Directions ▸ Scan the material for the word "bonding", and copy each line where it shows up.

___ Entries supplied

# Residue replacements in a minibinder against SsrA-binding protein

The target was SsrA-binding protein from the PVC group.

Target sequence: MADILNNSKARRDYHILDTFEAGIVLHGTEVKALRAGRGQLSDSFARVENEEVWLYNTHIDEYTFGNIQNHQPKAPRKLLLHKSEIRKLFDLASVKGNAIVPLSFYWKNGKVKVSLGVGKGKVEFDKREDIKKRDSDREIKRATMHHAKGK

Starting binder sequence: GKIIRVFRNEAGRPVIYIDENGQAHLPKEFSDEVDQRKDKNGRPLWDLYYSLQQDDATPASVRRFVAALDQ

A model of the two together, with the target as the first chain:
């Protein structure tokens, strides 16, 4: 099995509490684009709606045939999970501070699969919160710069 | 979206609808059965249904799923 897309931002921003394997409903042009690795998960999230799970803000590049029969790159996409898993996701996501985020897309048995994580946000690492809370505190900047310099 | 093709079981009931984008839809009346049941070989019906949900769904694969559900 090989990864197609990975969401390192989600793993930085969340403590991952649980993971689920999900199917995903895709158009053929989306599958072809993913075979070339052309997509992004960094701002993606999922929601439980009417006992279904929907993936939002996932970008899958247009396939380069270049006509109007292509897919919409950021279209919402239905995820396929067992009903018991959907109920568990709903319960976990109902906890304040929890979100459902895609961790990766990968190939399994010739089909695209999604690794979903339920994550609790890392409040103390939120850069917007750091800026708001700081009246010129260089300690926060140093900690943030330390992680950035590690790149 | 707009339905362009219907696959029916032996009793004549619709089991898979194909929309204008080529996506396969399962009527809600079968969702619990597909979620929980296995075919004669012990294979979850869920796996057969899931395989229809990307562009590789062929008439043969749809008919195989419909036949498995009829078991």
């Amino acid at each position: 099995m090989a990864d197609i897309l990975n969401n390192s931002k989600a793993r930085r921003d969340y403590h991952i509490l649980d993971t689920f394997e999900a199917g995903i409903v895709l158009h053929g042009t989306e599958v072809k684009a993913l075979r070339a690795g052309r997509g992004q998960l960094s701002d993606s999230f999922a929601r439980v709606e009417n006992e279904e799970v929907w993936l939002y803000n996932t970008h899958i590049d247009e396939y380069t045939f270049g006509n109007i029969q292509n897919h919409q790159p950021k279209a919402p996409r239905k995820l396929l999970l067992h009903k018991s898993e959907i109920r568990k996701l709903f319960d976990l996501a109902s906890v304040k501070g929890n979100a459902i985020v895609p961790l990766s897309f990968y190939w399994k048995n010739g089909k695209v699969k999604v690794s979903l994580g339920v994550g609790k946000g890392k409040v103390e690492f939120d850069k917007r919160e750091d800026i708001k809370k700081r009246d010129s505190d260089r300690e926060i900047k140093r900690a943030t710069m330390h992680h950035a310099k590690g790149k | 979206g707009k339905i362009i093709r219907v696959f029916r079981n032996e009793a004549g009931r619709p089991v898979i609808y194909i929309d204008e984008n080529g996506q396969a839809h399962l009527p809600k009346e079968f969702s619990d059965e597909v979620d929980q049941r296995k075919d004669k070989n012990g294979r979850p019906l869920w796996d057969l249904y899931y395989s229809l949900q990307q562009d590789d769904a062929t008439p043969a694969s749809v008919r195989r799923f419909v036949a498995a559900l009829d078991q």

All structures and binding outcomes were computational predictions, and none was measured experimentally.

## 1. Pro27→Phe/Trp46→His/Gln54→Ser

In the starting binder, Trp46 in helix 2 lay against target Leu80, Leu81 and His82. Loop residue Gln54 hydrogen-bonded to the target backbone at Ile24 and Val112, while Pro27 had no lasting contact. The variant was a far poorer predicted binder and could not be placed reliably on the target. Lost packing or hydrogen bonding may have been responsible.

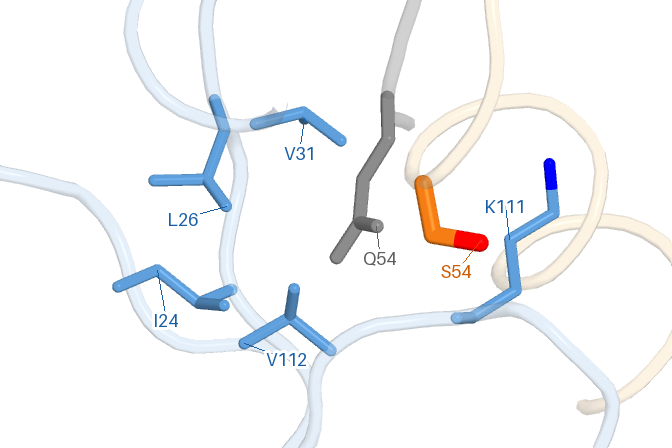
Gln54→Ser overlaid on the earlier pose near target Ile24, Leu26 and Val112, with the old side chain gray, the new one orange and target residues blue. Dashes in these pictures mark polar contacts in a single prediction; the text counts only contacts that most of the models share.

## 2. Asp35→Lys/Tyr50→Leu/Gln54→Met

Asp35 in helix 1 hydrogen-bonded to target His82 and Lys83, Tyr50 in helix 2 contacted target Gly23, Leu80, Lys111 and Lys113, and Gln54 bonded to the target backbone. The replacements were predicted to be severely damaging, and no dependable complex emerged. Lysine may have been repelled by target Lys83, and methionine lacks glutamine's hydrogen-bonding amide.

______

Response to this exercise ▸
In the starting binder, Trp46 in helix 2 lay against target Leu80, Leu81 and His82. Loop residue Gln54 hydrogen-bonded to the target backbone at Ile24 and Val112, while Pro27 had no lasting contact. The variant was a far poorer predicted binder and could not be placed reliably on the target. Lost packing or hydrogen bonding may have been responsible.
Asp35 in helix 1 hydrogen-bonded to target His82 and Lys83, Tyr50 in helix 2 contacted target Gly23, Leu80, Lys111 and Lys113, and Gln54 bonded to the target backbone. The replacements were predicted to be severely damaging, and no dependable complex emerged. Lysine may have been repelled by target Lys83, and methionine lacks glutamine's hydrogen-bonding amide.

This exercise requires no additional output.